The historical data will need to be analysed in order to identify the key statistical quantities which must be reflected by the simulations. Examples include moments and correlations. Since the times series are generated at half hour granularity, it is also necessary to determine at which time scales the statistics should be assessed e.g. annual, quarterly, etc. The rate of convergence for the statistics generated by each ESE must also be measured.

There is scope for additional criteria to be added as well. Potentials include analysing the spikes (frequency and location) generated by the simulation engine, and the implied term structure generated by the mean and volatility of the simulation engine.

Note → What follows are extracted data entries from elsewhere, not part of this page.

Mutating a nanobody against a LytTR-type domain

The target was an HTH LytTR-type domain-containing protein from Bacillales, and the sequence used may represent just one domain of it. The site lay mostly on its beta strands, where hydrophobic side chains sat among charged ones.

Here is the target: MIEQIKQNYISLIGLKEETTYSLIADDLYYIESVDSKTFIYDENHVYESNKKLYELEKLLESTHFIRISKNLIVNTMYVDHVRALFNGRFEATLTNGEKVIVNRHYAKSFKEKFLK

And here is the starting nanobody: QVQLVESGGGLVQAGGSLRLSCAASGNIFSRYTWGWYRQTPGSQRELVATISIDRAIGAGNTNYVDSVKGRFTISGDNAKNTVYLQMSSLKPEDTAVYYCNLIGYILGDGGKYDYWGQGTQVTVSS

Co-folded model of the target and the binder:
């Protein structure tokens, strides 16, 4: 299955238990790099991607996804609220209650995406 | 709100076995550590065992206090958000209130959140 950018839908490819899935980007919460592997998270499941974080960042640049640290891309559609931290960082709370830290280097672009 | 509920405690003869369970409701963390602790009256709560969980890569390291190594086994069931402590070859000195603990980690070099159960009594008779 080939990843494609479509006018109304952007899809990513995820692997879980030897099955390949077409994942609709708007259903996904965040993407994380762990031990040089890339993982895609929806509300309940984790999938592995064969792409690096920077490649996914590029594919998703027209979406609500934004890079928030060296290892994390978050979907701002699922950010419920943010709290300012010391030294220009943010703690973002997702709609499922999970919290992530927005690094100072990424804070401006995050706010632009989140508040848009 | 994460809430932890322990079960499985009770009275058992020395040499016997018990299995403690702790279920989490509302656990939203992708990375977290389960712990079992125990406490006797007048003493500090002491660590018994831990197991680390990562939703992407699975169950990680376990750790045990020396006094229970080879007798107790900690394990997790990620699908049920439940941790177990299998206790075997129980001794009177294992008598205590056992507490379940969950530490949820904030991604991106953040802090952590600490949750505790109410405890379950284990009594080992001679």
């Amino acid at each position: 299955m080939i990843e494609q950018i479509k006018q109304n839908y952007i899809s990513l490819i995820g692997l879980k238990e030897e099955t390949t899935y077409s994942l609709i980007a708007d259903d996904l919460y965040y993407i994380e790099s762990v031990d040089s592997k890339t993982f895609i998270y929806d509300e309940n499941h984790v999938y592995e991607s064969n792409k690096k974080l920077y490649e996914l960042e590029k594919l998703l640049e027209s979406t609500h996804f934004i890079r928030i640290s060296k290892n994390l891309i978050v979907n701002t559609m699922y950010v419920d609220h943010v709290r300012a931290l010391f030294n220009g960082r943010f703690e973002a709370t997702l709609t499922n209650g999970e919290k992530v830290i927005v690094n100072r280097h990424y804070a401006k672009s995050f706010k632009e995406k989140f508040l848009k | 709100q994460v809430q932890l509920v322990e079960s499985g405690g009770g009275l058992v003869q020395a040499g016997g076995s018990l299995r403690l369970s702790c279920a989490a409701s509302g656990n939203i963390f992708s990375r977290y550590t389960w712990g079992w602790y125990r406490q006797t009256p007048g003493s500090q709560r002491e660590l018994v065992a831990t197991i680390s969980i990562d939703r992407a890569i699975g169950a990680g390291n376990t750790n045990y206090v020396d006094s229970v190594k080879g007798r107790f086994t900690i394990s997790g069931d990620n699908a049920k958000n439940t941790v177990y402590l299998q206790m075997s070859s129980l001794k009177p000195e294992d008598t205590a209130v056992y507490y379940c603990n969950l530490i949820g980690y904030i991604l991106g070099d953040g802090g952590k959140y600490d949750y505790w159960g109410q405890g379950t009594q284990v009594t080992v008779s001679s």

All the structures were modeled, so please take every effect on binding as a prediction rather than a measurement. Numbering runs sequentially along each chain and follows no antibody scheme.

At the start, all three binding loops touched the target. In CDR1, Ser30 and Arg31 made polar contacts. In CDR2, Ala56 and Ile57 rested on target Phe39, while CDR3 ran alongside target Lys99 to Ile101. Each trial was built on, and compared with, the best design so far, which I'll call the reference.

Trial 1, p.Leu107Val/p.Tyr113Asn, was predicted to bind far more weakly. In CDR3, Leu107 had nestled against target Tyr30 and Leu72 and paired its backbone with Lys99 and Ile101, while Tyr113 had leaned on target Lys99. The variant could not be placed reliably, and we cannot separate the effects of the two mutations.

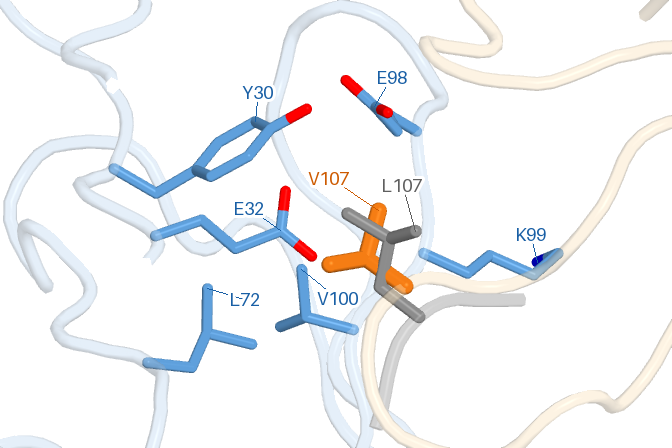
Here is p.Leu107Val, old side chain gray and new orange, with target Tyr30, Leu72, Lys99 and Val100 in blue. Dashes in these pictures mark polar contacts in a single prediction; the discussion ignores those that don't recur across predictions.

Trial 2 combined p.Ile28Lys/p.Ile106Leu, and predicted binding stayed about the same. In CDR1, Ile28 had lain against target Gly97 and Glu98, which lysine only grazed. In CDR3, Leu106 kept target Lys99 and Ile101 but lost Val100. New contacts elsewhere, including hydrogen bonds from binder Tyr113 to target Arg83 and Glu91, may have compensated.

In addition to selecting all the pertinent criteria for testing an ESE, it is necessary to develop suitable tests that can measure the suitability of the simulations. The primary concern is to assess a simulation engine relative to the observed historical data. It is also necessary to compare and contrast the output from different simulation engines using the same diagnostic tests.

Desired Outcomes

The primary goal for Integral Energy is to develop diagnostic tests for earnings simulation engines, and apply this test to several sets of simulations generated by various engines. The diagnostics should be able to benchmark a given set of simulations against historical data as quickly as possible. It should also be capable of measuring the quality of a simulation engine, and allow comparisons between competing simulation engines.

A set of criteria is sought for benchmarking simulation paths against observed historical data. This includes an analysis of the statistical properties, and also the convergence behaviour of each ESE.

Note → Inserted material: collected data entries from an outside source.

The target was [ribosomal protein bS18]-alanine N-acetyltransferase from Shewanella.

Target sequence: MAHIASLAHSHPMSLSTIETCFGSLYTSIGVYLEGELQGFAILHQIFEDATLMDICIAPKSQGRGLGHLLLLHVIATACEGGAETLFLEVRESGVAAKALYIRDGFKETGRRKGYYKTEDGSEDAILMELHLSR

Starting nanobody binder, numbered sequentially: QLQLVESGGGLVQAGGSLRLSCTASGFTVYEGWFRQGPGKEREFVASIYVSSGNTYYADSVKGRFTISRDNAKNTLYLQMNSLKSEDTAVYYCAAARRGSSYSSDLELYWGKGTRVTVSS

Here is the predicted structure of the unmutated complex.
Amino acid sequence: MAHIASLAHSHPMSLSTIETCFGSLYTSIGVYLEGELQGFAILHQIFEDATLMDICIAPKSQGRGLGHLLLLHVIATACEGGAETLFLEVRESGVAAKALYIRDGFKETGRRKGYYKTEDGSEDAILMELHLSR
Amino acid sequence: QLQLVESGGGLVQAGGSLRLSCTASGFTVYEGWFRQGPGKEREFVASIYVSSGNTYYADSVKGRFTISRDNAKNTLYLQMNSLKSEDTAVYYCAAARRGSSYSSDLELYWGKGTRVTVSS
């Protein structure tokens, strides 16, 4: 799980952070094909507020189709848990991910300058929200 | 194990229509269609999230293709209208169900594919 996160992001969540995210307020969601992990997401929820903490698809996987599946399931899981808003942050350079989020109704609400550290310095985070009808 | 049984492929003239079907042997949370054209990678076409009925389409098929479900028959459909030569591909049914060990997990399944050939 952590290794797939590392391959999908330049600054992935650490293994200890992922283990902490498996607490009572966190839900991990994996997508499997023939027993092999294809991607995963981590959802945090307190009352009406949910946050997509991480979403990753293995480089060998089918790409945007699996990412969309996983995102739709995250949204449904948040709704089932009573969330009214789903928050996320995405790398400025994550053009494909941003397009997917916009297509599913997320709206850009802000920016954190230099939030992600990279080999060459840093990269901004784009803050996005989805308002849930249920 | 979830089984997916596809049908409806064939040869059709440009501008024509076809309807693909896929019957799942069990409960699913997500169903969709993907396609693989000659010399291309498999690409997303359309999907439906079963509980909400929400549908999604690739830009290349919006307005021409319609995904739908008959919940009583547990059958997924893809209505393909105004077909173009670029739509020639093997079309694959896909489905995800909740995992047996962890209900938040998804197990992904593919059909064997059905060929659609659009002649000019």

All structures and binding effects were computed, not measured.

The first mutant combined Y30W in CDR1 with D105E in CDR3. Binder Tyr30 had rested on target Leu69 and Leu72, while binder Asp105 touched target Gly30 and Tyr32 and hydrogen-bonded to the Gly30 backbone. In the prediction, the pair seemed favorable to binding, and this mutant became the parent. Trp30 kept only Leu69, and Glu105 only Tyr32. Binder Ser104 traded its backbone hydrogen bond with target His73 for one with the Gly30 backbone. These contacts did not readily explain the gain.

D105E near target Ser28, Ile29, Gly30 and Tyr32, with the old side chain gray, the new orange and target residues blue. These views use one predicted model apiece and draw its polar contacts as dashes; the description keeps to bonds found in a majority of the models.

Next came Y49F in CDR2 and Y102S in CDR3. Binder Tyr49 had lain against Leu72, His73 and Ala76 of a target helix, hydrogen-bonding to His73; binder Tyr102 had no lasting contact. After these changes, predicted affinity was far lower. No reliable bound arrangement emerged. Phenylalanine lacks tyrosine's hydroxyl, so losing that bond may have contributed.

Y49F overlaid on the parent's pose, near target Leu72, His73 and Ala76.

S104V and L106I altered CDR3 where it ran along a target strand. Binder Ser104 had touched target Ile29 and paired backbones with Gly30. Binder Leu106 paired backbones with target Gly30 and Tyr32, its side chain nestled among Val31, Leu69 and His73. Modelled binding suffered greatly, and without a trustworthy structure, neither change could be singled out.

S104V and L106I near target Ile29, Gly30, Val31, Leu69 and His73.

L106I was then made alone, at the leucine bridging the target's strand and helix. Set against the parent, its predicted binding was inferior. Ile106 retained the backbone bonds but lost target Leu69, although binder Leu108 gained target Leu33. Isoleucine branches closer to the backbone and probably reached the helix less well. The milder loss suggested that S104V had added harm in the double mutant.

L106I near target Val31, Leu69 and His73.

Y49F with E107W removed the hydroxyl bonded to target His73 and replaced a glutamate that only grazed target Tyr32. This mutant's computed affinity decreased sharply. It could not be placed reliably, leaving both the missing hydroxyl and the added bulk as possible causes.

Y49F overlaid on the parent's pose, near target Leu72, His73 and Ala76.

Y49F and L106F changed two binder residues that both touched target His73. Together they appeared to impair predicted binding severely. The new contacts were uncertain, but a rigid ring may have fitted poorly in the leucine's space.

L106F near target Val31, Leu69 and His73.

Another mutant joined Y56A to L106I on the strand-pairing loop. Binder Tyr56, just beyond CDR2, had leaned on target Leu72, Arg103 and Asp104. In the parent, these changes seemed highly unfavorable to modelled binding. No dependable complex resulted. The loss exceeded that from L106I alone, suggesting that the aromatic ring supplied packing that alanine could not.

The diagnostic tests should be applicable to any provided set of simulation paths for load and/or price, where accompanying historical data is also made available. The tests should be developed such that one can write a routine capable of taking the simulation paths and historical data as an input, with a complete diagnostic report generated as the output.

The performance measures should be specified such that it is possible to compare the relative performance of simulation engines which have been calibrated on the same historical data. It should be noted that it is perfectly acceptable for a simulation engine to perform well for some of the diagnostics, whilst performing poorly for others. This will provide the opportunity to compare and contrast different earnings simulation methodologies.